• **Exercise directions**
Verbatim repeat, images excluded. Give each entry again as written.

= = =

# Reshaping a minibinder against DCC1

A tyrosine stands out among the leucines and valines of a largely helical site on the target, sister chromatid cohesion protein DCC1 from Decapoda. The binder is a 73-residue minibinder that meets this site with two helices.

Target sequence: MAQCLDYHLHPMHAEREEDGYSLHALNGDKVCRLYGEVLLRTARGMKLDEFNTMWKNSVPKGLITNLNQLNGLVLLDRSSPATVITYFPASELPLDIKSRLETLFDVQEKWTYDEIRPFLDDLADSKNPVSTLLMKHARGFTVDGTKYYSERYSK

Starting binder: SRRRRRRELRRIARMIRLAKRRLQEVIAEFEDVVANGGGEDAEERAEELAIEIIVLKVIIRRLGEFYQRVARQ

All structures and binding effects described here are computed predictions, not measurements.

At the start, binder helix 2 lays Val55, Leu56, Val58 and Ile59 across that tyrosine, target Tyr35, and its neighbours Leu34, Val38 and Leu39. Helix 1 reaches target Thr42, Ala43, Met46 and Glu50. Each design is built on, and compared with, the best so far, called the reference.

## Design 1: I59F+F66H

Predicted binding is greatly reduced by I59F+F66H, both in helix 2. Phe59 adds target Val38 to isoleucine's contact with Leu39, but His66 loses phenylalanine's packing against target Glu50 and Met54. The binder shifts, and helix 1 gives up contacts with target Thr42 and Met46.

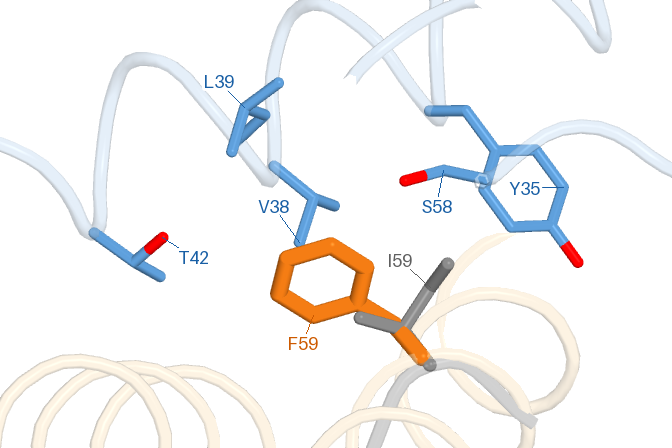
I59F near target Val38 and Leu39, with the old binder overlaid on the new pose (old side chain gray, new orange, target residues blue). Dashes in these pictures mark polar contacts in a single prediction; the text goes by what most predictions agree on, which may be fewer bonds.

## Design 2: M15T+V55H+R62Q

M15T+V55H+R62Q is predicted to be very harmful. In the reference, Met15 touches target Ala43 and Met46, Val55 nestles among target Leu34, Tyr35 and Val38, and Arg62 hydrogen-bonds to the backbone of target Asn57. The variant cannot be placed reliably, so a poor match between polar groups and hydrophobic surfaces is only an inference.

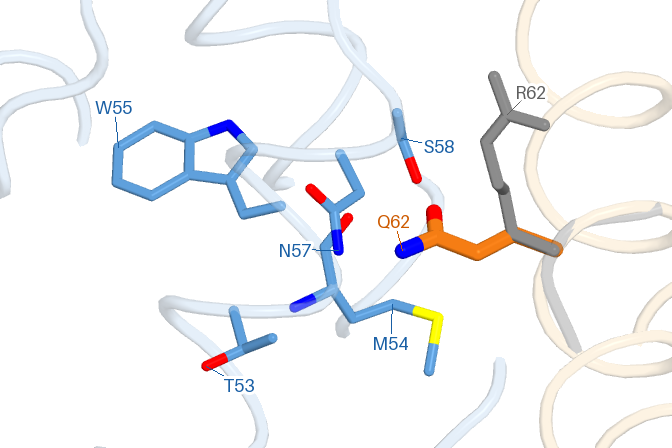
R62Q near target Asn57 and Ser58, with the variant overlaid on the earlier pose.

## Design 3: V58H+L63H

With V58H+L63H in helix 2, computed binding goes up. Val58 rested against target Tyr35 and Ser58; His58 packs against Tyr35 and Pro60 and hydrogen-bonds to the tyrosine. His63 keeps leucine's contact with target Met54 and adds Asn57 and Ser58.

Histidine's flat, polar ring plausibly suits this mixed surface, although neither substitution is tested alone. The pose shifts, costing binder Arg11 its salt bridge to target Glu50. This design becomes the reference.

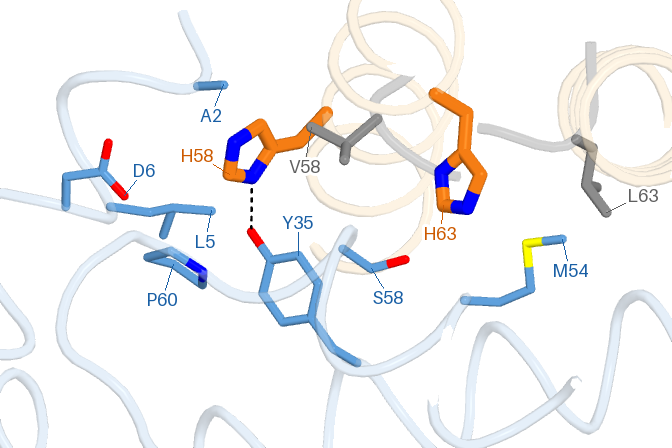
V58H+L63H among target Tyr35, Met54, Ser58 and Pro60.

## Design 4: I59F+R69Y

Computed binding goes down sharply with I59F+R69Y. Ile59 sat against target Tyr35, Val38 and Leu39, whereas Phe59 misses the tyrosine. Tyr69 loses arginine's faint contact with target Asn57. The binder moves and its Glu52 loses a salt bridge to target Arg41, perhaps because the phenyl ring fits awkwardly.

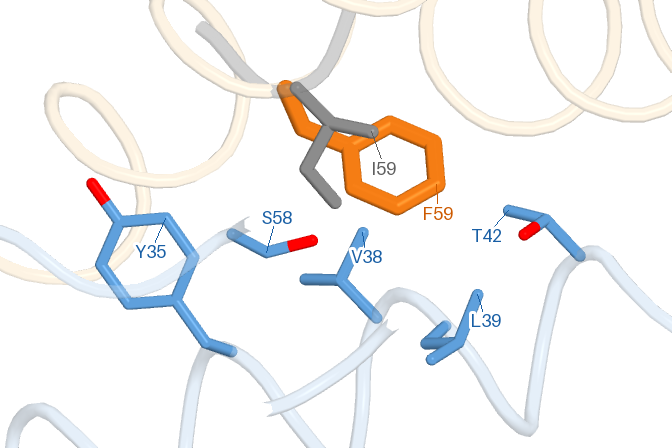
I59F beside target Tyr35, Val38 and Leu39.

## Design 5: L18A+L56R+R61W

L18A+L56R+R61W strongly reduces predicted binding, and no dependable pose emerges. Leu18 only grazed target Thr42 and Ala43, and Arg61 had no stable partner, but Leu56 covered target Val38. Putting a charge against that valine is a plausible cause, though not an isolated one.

= = =

• **Your response**
# Reshaping a minibinder against DCC1

A tyrosine stands out among the leucines and valines of a largely helical site on the target, sister chromatid cohesion protein DCC1 from Decapoda. The binder is a 73-residue minibinder that meets this site with two helices.

Target sequence: MAQCLDYHLHPMHAEREEDGYSLHALNGDKVCRLYGEVLLRTARGMKLDEFNTMWKNSVPKGLITNLNQLNGLVLLDRSSPATVITYFPASELPLDIKSRLETLFDVQEKWTYDEIRPFLDDLADSKNPVSTLLMKHARGFTVDGTKYYSERYSK

Starting binder: SRRRRRRELRRIARMIRLAKRRLQEVIAEFEDVVANGGGEDAEERAEELAIEIIVLKVIIRRLGEFYQRVARQ

All structures and binding effects described here are computed predictions, not measurements.

At the start, binder helix 2 lays Val55, Leu56, Val58 and Ile59 across that tyrosine, target Tyr35, and its neighbours Leu34, Val38 and Leu39. Helix 1 reaches target Thr42, Ala43, Met46 and Glu50. Each design is built on, and compared with, the best so far, called the reference.

## Design 1: I59F+F66H

Predicted binding is greatly reduced by I59F+F66H, both in helix 2. Phe59 adds target Val38 to isoleucine's contact with Leu39, but His66 loses phenylalanine's packing against target Glu50 and Met54. The binder shifts, and helix 1 gives up contacts with target Thr42 and Met46.

I59F near target Val38 and Leu39, with the old binder overlaid on the new pose (old side chain gray, new orange, target residues blue). Dashes in these pictures mark polar contacts in a single prediction; the text goes by what most predictions agree on, which may be fewer bonds.

## Design 2: M15T+V55H+R62Q

M15T+V55H+R62Q is predicted to be very harmful. In the reference, Met15 touches target Ala43 and Met46, Val55 nestles among target Leu34, Tyr35 and Val38, and Arg62 hydrogen-bonds to the backbone of target Asn57. The variant cannot be placed reliably, so a poor match between polar groups and hydrophobic surfaces is only an inference.

R62Q near target Asn57 and Ser58, with the variant overlaid on the earlier pose.

## Design 3: V58H+L63H

With V58H+L63H in helix 2, computed binding goes up. Val58 rested against target Tyr35 and Ser58; His58 packs against Tyr35 and Pro60 and hydrogen-bonds to the tyrosine. His63 keeps leucine's contact with target Met54 and adds Asn57 and Ser58.

Histidine's flat, polar ring plausibly suits this mixed surface, although neither substitution is tested alone. The pose shifts, costing binder Arg11 its salt bridge to target Glu50. This design becomes the reference.

V58H+L63H among target Tyr35, Met54, Ser58 and Pro60.

## Design 4: I59F+R69Y

Computed binding goes down sharply with I59F+R69Y. Ile59 sat against target Tyr35, Val38 and Leu39, whereas Phe59 misses the tyrosine. Tyr69 loses arginine's faint contact with target Asn57. The binder moves and its Glu52 loses a salt bridge to target Arg41, perhaps because the phenyl ring fits awkwardly.

I59F beside target Tyr35, Val38 and Leu39.

## Design 5: L18A+L56R+R61W

L18A+L56R+R61W strongly reduces predicted binding, and no dependable pose emerges. Leu18 only grazed target Thr42 and Ala43, and Arg61 had no stable partner, but Leu56 covered target Val38. Putting a charge against that valine is a plausible cause, though not an isolated one.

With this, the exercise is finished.